> **Exercise directions**:
Each line of the data below either holds "sequence" or does not. Report how many do, and only that.

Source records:
»»

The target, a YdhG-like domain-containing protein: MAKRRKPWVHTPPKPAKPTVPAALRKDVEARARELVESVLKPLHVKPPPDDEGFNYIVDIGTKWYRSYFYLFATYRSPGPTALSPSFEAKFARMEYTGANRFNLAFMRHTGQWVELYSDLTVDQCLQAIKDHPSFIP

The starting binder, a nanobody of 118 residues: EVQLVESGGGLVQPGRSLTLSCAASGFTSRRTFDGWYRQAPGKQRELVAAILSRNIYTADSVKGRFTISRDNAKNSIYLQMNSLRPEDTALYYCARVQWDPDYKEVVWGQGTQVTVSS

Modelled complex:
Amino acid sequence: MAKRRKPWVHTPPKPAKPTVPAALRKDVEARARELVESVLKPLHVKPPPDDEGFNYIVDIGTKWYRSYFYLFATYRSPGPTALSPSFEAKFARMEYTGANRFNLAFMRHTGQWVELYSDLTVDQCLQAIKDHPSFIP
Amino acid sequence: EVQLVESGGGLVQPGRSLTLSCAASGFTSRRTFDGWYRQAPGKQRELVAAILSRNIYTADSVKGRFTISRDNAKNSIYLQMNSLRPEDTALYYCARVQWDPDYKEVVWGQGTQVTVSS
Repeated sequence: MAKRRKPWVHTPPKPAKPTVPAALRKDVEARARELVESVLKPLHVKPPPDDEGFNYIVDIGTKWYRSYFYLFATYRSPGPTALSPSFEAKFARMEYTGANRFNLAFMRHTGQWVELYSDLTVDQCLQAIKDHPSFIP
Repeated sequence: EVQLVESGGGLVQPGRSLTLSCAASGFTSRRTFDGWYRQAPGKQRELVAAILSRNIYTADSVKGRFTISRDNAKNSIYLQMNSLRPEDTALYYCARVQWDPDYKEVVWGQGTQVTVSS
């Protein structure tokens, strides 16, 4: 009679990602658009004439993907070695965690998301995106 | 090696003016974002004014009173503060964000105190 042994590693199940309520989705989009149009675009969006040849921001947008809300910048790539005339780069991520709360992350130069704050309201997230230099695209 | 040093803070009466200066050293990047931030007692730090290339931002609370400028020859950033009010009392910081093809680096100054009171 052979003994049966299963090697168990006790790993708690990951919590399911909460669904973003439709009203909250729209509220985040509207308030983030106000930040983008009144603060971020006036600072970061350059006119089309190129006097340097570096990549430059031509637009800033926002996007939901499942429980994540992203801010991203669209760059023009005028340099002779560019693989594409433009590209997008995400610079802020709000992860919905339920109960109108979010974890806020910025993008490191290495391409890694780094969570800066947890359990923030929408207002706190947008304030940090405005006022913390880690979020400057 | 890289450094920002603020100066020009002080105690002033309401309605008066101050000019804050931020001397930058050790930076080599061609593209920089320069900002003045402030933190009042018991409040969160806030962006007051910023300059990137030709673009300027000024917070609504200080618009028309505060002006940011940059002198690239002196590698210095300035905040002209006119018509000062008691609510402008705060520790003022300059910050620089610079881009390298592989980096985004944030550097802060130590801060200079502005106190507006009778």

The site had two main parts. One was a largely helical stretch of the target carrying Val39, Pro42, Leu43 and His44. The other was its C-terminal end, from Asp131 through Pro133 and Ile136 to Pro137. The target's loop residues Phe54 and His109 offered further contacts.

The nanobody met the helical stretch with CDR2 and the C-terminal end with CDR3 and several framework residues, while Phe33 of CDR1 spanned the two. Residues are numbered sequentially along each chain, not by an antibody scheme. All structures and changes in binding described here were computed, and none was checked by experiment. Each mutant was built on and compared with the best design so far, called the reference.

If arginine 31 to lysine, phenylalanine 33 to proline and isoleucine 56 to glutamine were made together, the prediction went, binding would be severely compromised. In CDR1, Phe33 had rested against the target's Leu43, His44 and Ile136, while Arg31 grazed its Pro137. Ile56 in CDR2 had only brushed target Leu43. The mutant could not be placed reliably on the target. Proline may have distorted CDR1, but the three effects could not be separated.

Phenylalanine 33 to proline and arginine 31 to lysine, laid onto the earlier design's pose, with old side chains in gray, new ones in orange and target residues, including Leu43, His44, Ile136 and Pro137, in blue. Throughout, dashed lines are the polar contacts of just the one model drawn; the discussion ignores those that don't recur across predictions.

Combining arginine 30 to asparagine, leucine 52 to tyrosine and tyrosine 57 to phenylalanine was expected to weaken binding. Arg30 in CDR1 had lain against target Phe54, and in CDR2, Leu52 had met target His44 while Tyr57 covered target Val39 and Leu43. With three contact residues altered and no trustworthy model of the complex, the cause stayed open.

««

> **Expected output**:
4